Monday, December 12, 2022 3:37:28 PM

Post# of 710998
Brokers will tell you no. The law suggests that no is the correct answer. But there are those who claim practice is otherwise. I can’t tell you if practice is different, but the reality is is that your brokerage account is a trust account. They hold your securities in trust. Firms get in trouble when they do not hold shares for you and effectively gamble with other people’s wealth to enrich themselves.

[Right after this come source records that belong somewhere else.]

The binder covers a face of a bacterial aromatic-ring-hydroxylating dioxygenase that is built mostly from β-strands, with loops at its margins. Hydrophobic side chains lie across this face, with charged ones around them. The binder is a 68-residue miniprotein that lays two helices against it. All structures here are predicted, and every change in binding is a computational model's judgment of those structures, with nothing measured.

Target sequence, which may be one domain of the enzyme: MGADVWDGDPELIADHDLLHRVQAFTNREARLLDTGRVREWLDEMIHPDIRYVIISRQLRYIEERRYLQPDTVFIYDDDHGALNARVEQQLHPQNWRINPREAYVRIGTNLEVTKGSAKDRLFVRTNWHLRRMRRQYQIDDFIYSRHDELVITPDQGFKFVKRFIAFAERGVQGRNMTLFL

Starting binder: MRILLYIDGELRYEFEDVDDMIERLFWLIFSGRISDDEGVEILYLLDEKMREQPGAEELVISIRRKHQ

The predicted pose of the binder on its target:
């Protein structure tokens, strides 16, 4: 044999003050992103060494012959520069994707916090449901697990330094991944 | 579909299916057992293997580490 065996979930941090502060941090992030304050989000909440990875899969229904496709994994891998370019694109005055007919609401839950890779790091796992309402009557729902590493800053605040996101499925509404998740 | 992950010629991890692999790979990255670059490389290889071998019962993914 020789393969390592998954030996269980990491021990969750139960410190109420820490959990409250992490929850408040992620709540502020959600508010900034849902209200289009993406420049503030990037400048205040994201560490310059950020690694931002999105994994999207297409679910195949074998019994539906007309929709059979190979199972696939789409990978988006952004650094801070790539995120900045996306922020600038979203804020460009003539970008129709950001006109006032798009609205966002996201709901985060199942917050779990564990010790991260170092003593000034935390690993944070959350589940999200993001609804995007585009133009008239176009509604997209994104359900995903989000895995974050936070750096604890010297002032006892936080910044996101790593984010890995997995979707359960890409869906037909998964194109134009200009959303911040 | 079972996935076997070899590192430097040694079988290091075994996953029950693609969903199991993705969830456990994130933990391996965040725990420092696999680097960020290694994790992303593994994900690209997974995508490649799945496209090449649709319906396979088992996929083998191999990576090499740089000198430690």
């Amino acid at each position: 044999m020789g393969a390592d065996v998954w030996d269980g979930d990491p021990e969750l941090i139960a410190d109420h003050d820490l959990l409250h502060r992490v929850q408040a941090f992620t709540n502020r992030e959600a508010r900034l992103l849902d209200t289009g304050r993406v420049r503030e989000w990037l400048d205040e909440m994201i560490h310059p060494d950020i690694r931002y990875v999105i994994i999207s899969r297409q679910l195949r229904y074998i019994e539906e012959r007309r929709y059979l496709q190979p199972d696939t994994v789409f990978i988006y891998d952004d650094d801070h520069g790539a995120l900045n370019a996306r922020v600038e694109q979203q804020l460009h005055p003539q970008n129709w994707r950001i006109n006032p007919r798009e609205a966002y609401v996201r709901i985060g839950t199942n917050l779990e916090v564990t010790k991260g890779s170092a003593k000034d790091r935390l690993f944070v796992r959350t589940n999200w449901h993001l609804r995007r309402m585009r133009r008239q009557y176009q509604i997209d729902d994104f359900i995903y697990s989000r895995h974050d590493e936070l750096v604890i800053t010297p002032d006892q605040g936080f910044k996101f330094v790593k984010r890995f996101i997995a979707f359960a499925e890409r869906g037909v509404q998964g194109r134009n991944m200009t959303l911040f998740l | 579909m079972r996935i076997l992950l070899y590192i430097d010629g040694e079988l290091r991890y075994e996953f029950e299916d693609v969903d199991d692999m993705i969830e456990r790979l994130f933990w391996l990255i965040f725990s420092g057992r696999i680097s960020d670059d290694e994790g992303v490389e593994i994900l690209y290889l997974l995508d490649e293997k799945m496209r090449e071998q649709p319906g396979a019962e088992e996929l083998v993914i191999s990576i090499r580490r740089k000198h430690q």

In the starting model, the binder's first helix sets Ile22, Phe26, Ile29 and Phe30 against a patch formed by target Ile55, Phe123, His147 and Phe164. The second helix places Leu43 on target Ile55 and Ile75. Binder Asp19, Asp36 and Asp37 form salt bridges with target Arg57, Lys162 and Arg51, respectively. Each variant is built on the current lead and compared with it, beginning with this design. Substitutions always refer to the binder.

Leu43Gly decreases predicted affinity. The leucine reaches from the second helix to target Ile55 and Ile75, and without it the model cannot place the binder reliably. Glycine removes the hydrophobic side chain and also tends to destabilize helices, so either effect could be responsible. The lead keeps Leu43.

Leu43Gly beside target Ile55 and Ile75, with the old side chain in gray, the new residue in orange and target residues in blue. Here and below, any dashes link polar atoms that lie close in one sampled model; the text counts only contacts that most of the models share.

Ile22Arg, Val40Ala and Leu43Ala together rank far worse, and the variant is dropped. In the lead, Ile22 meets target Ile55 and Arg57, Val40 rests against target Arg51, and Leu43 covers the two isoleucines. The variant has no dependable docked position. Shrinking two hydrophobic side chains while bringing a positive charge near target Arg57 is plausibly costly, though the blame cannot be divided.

Brokerages want you to think FTX is not normal, in that context. FTX used their clients funds and coins to bet the house and speculate. Generally that is true and auditors look for such abuses. Helping themselves to your shares held in trust is criminal. But between agreements that may be vaguely permissive (meaning you may have agreed), and omnibus accounts to which our names are attached for a specific number of shares, and the fact that the shares are fungible, it may not always be absolutely clear. But they are generally speaking, not supposed to do it. The justification is that you borrowed, this is our collateral and it is fungible. We can liquidate it into cash to manage the risk of your debt, which you might not repay and this collateral could go to zero, so we need cash to manage that debt in your account… we’ll create an offsetting obligation to hedge both ways with another counterparty… and we have cash AND have the risk of your not paying by having a much larger party pay us to borrow your shares….

Not sure if that is clear, but that’s kind of what goes on.

I own NWBO. My posts on iHub are always posted expressly as just my humble opinion (IMHO) and none are advice, just my opinion. I am NOT a financial advisor, and it is assumed that everyone is responsible for their own due diligence.